The United States has yet to say how much money, if any, it will offer to poor countries for this purpose. But on Wednesday, Agriculture Secretary Tom Vilsack announced $1 billion in U.S. funding aimed at helping developing countries preserve their forests.
"These types of announcements are exactly what's needed to build trust for an ambitious outcome by the end of the week," said Andrew Deutz, who directs international climate policy for the group Nature Conservancy.
The progress made Wednesday was mainly with regard to just one of the sticking points: how much the rich nations should pay the poor ones. On other questions -- including to what extent industrialized and major developing countries should reduce emissions, and how to include these pledges in a global pact -- the talks only inched forward.
Points of contention
On Wednesday, for instance, rich and developing countries were disagreeing about the starting point for that debate.
The European Union, Japan, Australia, Russia and Canada want to scrap the 1997 Kyoto Protocol, because the United States and China did not join in its pledges to cut emissions, and start with a new document. But a bloc of poorer countries wants to make the next agreement a formal sequel to the one in Kyoto, which binds most developed countries to emission cuts and provides some financing for poor ones.

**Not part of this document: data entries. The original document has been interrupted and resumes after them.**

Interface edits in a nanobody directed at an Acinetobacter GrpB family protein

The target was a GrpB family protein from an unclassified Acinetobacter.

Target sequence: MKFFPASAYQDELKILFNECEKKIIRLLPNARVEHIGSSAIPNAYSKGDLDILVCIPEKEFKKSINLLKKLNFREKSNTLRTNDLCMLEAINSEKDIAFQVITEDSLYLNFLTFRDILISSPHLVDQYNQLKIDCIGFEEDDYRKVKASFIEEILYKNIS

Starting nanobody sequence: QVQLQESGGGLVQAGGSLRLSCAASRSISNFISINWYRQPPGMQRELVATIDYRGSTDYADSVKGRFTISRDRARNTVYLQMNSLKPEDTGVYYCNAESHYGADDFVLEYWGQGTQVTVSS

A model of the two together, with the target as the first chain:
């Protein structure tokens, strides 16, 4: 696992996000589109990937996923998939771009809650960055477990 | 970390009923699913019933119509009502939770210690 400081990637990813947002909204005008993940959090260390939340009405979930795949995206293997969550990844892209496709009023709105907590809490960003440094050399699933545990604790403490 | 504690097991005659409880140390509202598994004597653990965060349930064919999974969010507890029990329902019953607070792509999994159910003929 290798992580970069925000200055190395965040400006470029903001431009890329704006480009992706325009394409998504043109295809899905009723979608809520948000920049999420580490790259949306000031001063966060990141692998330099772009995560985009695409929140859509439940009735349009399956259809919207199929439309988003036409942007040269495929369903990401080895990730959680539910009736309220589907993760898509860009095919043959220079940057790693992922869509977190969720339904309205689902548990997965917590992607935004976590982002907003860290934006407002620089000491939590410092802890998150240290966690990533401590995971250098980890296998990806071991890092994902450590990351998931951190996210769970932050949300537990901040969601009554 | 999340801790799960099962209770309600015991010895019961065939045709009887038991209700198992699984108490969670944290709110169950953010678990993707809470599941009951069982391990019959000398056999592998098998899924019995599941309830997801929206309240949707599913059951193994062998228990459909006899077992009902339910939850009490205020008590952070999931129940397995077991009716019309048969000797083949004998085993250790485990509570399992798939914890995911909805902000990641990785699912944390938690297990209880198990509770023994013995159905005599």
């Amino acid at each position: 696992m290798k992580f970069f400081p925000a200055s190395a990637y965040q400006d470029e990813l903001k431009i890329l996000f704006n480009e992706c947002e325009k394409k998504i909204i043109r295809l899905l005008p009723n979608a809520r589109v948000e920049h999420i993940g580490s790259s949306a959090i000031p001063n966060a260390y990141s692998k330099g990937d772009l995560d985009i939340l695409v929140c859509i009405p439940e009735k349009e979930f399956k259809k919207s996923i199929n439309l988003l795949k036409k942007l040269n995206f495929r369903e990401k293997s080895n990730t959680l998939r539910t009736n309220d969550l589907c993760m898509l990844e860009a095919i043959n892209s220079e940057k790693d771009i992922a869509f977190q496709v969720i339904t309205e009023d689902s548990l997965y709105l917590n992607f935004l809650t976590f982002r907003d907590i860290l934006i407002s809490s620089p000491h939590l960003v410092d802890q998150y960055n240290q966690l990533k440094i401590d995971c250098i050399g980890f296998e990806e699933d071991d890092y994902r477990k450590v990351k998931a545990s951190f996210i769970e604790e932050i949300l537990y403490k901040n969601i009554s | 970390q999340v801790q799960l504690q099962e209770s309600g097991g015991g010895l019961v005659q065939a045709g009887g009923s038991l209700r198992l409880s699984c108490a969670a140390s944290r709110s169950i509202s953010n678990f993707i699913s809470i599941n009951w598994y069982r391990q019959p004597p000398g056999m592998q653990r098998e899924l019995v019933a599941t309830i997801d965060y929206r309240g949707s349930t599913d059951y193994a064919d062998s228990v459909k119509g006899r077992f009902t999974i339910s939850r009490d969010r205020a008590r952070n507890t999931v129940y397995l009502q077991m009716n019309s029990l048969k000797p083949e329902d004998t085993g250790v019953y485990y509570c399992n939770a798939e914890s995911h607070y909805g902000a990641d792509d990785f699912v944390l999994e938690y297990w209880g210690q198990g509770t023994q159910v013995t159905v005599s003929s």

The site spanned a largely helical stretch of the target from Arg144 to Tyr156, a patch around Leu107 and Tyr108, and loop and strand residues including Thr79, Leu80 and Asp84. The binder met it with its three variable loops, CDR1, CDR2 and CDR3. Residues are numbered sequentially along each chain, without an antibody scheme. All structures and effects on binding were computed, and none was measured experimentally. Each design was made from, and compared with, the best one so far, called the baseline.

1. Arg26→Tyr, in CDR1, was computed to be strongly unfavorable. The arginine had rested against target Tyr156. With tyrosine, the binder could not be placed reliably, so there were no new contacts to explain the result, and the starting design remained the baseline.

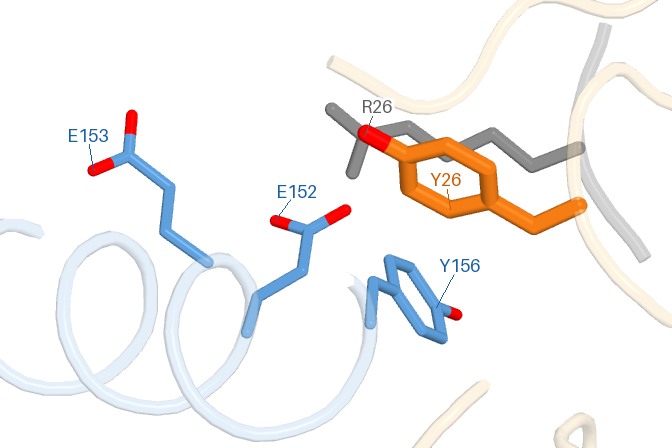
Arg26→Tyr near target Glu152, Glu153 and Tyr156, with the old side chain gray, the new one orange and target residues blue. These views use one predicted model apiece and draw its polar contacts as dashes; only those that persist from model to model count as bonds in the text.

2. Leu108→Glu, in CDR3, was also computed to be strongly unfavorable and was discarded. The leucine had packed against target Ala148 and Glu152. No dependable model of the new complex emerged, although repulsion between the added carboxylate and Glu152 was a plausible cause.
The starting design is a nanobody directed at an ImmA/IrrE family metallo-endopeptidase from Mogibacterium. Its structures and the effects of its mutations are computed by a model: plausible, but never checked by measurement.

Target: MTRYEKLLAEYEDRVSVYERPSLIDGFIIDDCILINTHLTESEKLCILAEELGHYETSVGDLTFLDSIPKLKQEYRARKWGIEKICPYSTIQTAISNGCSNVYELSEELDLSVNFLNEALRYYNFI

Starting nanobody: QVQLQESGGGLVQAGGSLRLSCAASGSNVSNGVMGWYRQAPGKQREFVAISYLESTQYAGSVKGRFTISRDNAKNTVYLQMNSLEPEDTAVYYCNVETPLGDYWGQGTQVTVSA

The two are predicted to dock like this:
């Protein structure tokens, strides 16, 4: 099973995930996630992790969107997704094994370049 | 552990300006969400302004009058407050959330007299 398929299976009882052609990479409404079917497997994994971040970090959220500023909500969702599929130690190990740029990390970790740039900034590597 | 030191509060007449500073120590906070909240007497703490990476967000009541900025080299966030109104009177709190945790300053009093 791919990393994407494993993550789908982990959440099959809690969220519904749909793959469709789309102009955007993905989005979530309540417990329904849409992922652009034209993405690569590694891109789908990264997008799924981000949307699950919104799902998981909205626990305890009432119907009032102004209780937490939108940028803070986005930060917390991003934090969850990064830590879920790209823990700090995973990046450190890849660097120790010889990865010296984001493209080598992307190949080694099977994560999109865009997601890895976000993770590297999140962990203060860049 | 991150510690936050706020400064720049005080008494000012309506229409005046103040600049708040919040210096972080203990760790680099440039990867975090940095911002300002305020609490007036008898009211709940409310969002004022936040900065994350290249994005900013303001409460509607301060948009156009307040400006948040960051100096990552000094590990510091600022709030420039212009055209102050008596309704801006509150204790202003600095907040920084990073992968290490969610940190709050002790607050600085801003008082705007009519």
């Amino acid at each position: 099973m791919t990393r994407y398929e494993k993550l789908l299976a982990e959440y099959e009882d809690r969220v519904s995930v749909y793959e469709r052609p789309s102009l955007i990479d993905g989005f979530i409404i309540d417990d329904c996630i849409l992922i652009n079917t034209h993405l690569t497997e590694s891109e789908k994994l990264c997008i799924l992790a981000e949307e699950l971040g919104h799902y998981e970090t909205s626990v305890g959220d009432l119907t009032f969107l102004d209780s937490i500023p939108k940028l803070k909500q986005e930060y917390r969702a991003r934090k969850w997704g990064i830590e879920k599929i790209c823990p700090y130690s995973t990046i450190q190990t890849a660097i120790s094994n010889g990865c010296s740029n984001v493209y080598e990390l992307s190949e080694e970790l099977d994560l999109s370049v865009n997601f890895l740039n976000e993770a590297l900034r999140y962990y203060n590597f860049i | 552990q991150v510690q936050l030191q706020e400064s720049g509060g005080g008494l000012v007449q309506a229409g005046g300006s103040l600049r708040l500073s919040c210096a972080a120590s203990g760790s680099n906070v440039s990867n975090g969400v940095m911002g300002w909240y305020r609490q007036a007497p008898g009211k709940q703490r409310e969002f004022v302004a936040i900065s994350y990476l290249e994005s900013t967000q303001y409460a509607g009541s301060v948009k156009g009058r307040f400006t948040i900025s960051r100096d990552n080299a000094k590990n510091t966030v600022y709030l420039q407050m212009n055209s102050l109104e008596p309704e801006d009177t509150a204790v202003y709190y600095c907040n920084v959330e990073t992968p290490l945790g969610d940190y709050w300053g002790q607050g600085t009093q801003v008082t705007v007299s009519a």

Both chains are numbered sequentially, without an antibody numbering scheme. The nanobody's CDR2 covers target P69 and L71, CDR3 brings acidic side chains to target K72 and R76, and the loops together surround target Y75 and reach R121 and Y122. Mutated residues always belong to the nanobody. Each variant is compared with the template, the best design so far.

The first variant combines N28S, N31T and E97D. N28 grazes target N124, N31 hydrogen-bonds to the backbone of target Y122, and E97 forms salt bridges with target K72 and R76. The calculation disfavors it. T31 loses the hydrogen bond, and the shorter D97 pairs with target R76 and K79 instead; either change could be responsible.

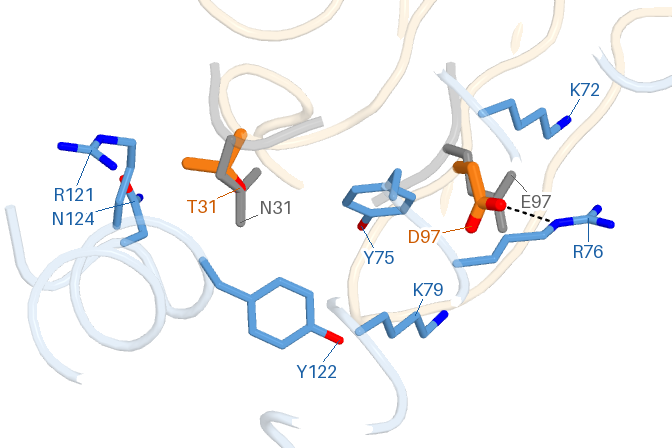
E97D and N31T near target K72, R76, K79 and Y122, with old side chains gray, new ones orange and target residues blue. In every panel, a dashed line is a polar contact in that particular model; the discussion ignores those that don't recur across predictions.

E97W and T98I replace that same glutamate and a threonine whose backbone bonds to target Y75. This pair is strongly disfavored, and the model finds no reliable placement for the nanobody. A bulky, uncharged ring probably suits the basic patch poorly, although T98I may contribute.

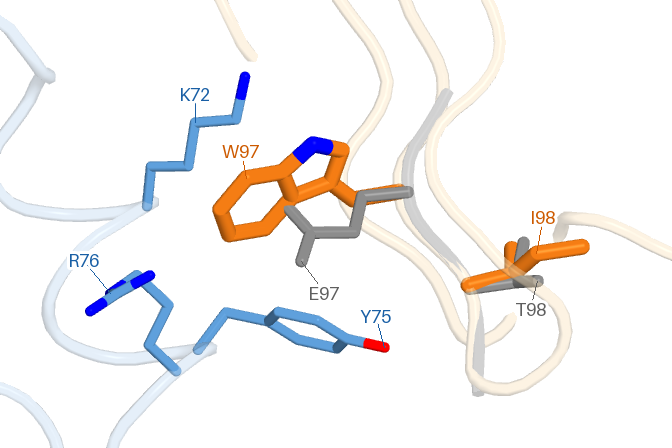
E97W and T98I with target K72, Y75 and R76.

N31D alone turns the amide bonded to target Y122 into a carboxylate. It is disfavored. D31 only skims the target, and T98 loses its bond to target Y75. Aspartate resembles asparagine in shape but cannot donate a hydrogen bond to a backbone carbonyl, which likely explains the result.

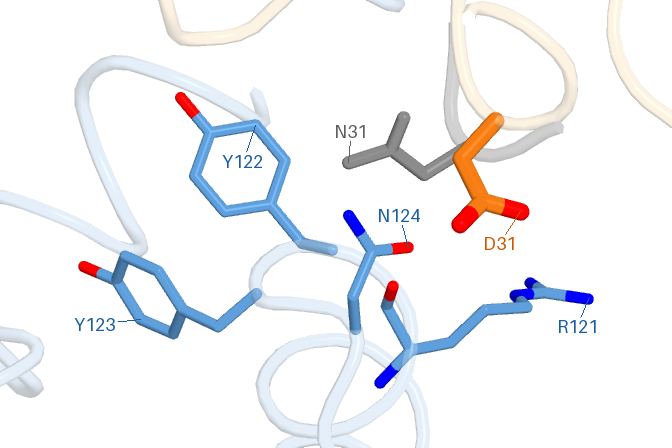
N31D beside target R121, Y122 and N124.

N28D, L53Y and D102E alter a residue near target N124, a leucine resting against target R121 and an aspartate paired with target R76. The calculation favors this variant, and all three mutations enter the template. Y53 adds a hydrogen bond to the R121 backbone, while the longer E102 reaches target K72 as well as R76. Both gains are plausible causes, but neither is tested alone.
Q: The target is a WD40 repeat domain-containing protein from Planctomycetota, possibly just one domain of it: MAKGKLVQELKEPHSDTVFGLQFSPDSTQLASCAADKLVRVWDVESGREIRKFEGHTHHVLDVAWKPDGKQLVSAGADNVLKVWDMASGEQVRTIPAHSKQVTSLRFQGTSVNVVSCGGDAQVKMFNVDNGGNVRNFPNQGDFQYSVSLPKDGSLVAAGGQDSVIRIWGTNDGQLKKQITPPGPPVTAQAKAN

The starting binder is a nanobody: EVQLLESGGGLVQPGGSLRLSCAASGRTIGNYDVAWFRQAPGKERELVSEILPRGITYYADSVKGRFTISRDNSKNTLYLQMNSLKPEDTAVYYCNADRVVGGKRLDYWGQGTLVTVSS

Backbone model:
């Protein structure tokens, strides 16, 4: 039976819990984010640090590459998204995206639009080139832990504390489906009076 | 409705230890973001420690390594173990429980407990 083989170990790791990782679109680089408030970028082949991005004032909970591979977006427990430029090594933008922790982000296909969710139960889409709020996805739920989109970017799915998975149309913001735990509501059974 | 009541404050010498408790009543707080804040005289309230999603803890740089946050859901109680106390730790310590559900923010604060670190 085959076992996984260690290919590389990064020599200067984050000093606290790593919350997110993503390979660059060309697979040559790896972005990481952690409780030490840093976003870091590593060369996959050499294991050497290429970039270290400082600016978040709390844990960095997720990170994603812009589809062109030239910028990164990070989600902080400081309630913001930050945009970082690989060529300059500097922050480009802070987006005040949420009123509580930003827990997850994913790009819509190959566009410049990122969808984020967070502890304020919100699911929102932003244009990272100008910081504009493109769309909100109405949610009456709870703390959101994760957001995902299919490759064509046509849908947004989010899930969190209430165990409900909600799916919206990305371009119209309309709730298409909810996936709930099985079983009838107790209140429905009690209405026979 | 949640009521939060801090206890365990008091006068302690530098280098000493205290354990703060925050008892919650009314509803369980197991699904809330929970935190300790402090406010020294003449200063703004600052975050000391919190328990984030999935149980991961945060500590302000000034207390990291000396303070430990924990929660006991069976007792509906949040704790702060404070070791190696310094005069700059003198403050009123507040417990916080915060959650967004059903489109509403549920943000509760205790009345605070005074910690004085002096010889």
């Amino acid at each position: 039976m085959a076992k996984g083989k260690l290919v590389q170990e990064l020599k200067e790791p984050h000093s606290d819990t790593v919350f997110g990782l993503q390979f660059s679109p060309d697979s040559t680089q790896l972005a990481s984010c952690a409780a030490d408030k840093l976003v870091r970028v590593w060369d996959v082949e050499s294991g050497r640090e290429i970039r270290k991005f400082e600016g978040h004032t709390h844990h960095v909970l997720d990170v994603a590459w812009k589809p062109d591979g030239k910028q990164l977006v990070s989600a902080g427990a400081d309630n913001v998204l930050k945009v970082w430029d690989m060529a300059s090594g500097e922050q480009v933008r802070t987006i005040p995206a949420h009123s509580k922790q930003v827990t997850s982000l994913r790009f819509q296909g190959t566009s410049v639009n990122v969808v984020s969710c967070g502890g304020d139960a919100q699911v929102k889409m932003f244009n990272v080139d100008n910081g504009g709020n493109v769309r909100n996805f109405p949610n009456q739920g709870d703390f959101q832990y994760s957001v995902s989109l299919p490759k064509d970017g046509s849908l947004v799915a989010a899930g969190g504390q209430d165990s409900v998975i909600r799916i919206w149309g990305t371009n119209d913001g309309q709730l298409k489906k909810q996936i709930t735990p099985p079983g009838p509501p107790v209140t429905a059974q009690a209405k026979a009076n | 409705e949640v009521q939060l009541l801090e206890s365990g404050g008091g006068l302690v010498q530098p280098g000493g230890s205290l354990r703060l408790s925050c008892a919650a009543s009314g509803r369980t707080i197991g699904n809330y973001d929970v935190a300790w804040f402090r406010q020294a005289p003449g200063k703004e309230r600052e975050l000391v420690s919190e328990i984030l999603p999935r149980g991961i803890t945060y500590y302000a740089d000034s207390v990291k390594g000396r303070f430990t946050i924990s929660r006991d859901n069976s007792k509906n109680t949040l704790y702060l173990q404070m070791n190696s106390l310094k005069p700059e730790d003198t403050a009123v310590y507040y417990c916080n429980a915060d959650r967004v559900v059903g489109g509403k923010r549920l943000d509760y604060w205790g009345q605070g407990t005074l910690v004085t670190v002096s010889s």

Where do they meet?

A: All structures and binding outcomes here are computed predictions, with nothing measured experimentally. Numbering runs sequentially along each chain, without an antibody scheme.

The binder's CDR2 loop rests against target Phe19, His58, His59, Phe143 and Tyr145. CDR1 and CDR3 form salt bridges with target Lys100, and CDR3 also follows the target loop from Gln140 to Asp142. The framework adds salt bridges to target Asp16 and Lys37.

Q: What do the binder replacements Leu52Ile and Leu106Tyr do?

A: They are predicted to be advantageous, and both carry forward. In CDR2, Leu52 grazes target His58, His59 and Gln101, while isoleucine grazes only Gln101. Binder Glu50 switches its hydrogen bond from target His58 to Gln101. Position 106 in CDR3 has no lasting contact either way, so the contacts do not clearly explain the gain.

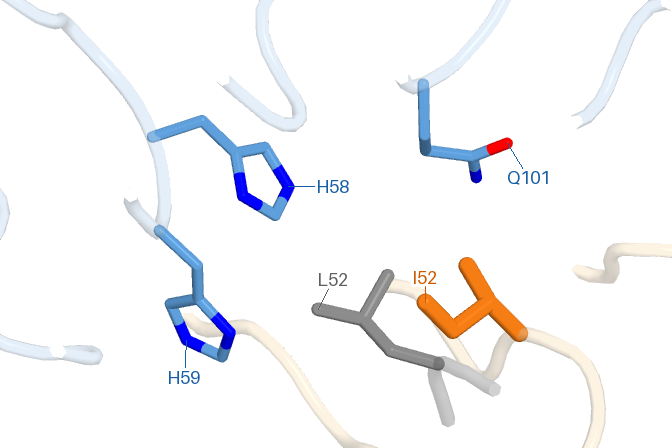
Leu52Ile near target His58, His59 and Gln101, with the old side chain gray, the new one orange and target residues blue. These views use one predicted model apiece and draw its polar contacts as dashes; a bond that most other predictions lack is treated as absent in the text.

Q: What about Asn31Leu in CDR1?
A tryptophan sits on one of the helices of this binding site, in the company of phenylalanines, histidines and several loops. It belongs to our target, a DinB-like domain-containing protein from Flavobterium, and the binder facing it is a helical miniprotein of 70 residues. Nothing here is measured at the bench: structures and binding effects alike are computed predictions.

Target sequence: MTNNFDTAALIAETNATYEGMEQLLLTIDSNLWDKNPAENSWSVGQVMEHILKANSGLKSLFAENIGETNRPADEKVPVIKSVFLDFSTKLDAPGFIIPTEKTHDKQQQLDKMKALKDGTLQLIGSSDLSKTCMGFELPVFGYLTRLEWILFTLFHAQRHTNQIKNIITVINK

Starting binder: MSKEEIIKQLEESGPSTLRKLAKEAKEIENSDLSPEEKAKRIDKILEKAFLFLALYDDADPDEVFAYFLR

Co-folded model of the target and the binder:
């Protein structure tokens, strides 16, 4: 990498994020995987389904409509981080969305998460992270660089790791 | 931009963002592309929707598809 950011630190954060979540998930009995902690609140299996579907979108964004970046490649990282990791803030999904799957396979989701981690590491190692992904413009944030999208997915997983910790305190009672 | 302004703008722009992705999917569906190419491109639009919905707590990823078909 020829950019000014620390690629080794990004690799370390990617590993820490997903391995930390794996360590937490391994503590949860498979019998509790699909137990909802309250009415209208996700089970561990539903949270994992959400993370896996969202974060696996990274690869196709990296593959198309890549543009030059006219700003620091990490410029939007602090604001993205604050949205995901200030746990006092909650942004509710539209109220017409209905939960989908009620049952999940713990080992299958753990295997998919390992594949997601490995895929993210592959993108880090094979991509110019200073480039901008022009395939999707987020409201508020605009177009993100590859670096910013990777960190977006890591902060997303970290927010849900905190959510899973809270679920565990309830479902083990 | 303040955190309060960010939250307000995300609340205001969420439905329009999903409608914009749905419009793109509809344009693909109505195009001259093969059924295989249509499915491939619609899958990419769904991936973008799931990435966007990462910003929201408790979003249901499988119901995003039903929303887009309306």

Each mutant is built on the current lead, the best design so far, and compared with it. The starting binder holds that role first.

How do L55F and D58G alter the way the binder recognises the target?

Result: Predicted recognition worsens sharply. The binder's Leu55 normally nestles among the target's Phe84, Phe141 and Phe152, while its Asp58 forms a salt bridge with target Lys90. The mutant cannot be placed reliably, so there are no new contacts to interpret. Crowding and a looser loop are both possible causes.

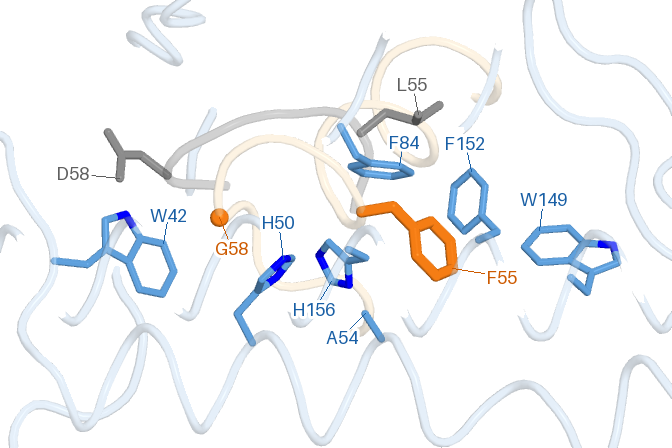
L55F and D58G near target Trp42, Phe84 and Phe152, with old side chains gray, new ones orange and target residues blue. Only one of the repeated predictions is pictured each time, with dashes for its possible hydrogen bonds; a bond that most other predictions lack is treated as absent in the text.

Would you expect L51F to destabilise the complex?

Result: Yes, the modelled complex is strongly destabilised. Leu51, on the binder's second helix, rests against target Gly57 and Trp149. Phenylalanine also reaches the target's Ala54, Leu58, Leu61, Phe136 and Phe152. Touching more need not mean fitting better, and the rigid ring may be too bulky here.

On Wednesday, many developing countries walked out of negotiations over that disagreement. Selwin Hart, a delegate from Barbados and a member of what the United Nations calls the Group of 77, even though it boasts 130 countries, said the Kyoto deal offers "legal certainty" that industrialized countries will keep cutting their carbon dioxide output.
The G-77 has played a significant role in shaping the debate here. But as the conference moves closer to a deal, serious fissures have erupted inside this group.
The oil-producing countries of Saudi Arabia, Venezuela and Sudan have pressed for some kind of compensation if a global crackdown on carbon dioxide emissions puts a crimp on their exports. China, trying to hold on to its "developing" status despite its rise as a global power, has opposed the idea of incorporating its voluntary climate targets in an international agreement.
And Bolivian President Evo Morales told delegates Wednesday that rich countries should pay climate "reparations" and that the world should try to limit warming to less than the 3.6-degree rise that other leaders have agreed to.
"End the slavery of Mother Earth," Morales said at a news conference. "She's now the slave of capitalist countries."